══ Records for the exercise

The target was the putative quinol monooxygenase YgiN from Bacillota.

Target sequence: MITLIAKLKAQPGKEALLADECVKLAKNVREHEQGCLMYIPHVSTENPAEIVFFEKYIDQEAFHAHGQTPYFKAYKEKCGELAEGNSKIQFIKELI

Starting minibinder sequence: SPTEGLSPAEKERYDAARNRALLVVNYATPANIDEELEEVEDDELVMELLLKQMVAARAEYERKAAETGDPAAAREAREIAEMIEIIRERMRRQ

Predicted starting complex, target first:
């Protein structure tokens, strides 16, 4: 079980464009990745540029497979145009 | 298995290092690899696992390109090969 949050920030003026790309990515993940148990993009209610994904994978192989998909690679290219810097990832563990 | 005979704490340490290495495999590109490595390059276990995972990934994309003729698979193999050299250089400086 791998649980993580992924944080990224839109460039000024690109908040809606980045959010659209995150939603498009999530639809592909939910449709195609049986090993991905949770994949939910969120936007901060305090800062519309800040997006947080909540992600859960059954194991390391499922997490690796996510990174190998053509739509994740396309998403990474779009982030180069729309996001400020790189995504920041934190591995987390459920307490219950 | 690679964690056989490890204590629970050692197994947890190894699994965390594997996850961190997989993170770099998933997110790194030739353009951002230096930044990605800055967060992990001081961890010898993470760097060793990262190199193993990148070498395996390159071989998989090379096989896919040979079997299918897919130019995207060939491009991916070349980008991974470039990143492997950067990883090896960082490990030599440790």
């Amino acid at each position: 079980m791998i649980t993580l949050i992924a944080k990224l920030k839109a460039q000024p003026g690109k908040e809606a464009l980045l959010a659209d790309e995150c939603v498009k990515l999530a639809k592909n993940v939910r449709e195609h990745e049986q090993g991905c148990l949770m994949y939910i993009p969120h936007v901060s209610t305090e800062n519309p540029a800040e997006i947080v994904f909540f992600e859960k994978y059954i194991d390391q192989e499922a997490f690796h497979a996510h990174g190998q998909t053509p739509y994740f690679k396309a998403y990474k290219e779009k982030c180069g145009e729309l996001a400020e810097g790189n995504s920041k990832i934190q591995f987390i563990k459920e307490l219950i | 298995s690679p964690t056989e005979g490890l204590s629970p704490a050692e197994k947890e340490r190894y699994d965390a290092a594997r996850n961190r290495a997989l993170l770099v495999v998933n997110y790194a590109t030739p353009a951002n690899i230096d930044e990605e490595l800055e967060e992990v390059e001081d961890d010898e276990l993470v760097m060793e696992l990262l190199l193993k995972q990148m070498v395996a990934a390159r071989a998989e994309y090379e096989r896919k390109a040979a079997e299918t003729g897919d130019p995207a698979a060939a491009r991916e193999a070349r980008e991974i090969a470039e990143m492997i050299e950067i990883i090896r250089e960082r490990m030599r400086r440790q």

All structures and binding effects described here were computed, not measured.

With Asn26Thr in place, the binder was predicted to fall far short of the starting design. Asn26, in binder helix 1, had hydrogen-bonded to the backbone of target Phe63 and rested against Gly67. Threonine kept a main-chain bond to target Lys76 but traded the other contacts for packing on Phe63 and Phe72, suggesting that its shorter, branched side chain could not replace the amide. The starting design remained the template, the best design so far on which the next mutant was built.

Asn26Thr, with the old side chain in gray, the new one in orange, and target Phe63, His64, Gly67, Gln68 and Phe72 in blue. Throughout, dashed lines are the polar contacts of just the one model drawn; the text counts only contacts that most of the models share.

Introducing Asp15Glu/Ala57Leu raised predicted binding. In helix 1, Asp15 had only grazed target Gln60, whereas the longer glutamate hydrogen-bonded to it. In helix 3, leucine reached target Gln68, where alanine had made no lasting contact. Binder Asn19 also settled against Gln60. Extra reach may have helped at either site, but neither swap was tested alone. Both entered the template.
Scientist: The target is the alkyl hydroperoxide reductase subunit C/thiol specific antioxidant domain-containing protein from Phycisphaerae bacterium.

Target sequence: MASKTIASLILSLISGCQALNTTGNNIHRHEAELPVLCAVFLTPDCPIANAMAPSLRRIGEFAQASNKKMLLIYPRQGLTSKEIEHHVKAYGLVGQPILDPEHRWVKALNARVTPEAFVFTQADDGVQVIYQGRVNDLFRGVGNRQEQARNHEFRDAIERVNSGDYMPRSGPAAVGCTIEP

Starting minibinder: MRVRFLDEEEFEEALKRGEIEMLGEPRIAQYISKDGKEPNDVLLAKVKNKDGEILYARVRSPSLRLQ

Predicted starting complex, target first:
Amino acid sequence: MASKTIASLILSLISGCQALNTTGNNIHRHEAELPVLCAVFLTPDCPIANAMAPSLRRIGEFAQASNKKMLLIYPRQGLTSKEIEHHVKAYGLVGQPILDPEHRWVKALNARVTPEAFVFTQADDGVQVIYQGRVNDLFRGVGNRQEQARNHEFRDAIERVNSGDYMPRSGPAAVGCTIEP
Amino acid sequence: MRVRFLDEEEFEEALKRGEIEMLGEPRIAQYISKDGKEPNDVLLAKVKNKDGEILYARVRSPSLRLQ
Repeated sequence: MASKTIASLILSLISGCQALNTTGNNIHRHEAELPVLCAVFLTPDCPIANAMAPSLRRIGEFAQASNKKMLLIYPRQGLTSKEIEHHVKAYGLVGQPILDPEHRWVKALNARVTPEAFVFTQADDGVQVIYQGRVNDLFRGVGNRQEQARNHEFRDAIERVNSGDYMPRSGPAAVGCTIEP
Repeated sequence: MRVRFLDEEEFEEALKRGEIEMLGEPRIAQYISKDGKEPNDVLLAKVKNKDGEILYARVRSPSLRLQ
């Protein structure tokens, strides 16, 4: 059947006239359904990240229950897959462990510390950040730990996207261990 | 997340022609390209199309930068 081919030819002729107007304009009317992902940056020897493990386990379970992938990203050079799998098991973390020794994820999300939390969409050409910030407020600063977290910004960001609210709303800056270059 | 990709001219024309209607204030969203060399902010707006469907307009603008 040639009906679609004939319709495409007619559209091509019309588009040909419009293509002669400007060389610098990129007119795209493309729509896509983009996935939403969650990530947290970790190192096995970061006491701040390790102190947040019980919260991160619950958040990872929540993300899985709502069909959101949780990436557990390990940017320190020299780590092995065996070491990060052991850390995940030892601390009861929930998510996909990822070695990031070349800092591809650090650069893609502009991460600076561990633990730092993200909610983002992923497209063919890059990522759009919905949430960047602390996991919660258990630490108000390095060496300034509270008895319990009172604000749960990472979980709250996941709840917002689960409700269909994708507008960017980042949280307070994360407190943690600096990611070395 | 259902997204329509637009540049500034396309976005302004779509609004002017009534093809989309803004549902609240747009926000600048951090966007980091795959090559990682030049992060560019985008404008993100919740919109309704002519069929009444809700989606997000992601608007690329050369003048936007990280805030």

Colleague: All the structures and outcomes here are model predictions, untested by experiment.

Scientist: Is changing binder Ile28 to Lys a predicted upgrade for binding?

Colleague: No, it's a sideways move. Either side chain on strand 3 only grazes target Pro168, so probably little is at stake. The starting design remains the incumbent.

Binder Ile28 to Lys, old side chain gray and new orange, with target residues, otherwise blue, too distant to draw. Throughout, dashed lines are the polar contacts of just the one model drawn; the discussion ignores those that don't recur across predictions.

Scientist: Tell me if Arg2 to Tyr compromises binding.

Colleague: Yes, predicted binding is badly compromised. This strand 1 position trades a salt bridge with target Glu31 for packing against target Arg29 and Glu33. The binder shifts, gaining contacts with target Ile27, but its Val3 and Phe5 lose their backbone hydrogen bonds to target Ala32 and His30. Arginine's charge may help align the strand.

════
══ Records for the exercise

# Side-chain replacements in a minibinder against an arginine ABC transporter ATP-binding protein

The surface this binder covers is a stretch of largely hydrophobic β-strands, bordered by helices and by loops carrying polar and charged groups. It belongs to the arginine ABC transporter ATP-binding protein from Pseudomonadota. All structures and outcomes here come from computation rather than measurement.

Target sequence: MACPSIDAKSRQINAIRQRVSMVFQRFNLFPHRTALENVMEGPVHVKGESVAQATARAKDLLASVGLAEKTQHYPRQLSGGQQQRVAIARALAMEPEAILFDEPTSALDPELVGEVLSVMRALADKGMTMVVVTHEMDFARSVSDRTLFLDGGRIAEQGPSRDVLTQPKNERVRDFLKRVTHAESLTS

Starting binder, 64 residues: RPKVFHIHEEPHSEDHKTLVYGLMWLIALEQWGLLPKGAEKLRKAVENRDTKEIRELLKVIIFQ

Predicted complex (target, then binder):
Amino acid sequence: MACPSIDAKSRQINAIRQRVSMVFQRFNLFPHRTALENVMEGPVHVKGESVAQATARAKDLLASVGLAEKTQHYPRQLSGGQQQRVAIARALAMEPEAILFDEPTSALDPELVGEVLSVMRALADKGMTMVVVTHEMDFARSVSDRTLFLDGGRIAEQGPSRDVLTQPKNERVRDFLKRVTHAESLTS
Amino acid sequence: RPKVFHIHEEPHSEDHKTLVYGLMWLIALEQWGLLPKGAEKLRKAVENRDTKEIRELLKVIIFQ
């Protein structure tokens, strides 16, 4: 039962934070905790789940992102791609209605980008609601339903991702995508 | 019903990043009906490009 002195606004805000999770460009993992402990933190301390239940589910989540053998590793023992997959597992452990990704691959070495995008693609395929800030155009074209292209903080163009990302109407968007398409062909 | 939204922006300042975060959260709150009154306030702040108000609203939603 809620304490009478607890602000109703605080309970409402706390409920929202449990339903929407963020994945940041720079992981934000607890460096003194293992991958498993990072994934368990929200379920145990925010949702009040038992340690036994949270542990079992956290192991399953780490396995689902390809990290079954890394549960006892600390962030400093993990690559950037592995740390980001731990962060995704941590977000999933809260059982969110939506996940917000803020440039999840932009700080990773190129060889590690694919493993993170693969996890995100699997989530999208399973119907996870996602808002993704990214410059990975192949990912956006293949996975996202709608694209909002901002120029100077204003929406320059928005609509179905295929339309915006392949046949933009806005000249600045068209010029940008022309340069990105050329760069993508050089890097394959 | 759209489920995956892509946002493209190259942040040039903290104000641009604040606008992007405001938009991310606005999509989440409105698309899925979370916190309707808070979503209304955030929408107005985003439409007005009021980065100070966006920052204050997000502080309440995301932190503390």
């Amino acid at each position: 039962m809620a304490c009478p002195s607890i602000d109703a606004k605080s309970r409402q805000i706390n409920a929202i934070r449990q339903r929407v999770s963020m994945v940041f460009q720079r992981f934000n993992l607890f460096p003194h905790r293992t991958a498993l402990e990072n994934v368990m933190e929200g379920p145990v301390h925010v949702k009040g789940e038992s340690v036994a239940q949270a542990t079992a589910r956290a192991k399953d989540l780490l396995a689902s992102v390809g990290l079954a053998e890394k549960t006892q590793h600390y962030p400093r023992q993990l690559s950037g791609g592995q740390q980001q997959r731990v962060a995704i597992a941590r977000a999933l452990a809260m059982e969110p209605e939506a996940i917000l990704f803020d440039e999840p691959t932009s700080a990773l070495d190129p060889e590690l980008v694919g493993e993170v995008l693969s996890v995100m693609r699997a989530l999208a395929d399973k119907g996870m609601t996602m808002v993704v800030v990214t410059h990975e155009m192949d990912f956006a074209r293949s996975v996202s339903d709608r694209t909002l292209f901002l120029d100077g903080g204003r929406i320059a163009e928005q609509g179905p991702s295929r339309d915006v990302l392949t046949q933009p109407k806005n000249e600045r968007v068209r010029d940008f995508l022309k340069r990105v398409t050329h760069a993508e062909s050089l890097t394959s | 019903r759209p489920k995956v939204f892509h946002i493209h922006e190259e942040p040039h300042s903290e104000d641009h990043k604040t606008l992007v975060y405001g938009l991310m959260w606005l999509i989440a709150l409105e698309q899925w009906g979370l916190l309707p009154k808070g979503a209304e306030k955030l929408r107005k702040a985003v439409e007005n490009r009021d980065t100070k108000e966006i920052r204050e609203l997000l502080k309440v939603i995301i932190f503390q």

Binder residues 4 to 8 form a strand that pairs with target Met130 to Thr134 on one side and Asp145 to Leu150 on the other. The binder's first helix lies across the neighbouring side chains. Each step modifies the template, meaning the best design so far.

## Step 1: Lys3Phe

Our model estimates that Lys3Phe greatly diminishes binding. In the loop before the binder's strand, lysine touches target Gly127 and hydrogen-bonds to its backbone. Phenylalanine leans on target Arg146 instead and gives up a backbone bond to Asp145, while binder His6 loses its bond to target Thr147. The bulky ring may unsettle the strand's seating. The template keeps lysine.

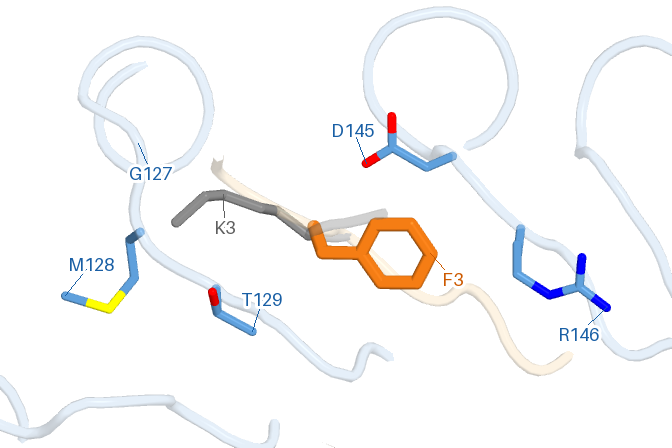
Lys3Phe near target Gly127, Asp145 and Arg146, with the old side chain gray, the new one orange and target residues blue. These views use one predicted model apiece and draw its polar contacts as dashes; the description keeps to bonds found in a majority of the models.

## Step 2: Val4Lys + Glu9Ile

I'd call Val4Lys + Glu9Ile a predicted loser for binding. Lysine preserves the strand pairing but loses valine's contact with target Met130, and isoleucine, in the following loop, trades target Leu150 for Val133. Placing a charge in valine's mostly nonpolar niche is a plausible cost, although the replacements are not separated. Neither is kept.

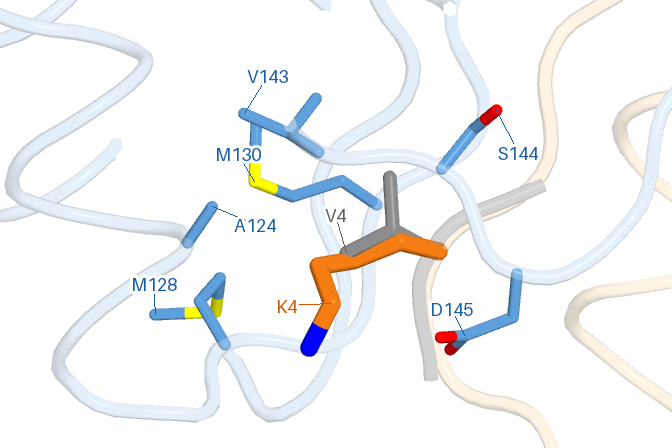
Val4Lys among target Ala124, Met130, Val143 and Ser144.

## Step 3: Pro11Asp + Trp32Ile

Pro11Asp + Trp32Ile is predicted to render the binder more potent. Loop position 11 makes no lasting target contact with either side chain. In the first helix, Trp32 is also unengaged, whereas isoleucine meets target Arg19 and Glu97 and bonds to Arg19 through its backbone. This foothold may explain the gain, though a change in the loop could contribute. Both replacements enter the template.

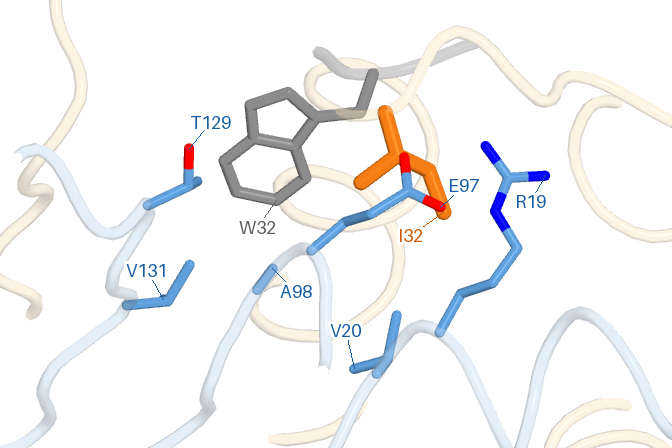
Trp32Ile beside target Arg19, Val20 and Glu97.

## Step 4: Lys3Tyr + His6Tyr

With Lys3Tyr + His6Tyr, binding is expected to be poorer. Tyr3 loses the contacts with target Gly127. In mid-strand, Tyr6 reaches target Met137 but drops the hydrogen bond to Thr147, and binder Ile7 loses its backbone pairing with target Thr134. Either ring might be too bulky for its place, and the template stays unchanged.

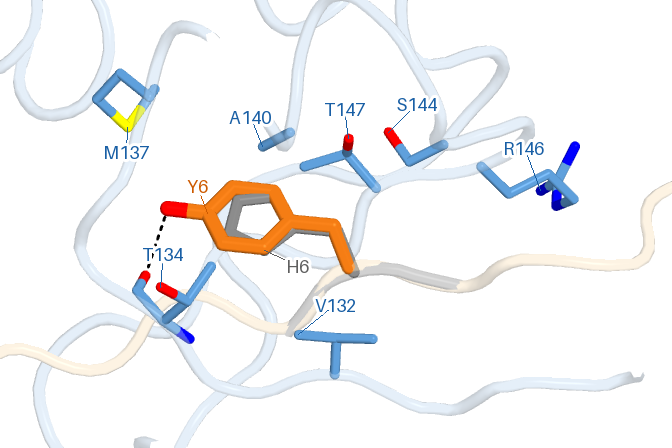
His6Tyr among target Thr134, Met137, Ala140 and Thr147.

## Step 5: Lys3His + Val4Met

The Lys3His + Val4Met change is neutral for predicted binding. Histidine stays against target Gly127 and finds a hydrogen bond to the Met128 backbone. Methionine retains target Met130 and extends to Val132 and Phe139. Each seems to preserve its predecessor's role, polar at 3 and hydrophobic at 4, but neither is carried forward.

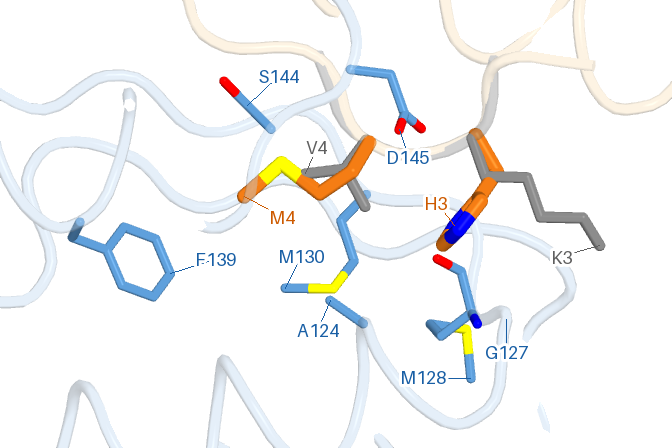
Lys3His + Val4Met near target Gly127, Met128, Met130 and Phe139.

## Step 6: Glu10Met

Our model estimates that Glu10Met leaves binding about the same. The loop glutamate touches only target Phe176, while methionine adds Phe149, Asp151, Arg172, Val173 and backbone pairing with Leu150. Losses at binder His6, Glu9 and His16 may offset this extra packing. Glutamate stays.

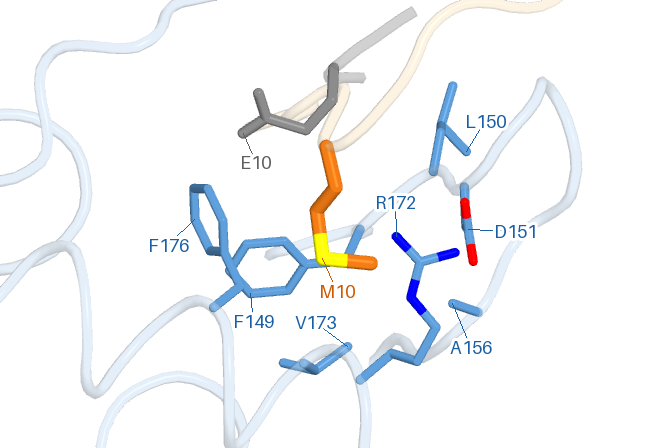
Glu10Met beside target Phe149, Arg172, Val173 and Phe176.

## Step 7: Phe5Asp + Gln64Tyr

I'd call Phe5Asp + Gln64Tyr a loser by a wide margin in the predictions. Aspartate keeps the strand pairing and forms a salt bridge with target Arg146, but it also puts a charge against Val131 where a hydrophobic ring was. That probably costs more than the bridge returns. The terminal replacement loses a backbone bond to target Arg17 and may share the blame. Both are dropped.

════
══ Records for the exercise

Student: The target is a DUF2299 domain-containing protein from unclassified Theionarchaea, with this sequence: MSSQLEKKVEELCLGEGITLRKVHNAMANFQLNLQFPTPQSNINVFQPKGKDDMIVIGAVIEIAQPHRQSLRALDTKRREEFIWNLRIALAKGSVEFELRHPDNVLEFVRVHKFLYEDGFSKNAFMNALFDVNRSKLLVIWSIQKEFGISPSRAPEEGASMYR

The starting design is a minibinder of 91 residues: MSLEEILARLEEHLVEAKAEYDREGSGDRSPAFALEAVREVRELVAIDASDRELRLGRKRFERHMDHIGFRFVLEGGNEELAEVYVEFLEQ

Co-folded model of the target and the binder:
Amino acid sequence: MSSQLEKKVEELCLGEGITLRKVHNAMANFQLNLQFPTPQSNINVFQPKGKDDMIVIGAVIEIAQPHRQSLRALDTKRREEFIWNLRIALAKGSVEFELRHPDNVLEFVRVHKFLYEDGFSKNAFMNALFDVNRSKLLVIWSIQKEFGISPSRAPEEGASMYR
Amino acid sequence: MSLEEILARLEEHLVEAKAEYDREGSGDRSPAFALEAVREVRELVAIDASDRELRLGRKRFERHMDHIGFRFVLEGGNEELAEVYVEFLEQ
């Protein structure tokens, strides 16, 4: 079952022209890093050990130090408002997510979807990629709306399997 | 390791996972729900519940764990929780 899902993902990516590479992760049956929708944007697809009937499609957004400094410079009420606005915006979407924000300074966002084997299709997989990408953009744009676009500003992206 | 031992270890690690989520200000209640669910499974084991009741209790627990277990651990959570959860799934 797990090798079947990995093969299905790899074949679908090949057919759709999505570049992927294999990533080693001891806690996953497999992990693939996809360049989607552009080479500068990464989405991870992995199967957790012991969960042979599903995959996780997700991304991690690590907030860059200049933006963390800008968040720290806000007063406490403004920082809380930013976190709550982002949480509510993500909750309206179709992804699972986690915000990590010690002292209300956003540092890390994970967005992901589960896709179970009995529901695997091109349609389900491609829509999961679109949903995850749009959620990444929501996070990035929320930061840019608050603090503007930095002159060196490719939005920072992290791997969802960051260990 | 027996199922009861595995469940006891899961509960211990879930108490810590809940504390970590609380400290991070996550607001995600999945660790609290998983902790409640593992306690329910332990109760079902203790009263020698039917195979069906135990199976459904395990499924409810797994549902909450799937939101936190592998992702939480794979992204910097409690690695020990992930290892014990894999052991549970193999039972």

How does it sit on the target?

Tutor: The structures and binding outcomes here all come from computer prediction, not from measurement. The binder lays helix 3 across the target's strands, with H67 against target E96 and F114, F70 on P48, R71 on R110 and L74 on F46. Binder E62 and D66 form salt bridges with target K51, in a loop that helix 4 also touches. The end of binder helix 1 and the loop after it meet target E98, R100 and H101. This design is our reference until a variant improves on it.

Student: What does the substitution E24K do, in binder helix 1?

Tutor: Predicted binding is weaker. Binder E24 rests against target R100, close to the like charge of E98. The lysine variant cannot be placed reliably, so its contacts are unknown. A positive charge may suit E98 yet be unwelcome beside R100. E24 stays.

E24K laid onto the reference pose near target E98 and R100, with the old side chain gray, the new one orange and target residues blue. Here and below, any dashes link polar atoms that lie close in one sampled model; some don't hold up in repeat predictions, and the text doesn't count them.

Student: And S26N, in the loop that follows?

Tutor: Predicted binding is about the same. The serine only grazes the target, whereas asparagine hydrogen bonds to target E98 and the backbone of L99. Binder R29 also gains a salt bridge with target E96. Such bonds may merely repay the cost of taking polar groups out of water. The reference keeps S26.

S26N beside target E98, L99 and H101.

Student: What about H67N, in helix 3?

════

* _What the task requires_
Copy every line of the listing where the word "minibinder" appears.

* _Exercise response_
Starting minibinder sequence: SPTEGLSPAEKERYDAARNRALLVVNYATPANIDEELEEVEDDELVMELLLKQMVAARAEYERKAAETGDPAAAREAREIAEMIEIIRERMRRQ
Starting minibinder: MRVRFLDEEEFEEALKRGEIEMLGEPRIAQYISKDGKEPNDVLLAKVKNKDGEILYARVRSPSLRLQ
# Side-chain replacements in a minibinder against an arginine ABC transporter ATP-binding protein
The starting design is a minibinder of 91 residues: MSLEEILARLEEHLVEAKAEYDREGSGDRSPAFALEAVREVRELVAIDASDRELRLGRKRFERHMDHIGFRFVLEGGNEELAEVYVEFLEQ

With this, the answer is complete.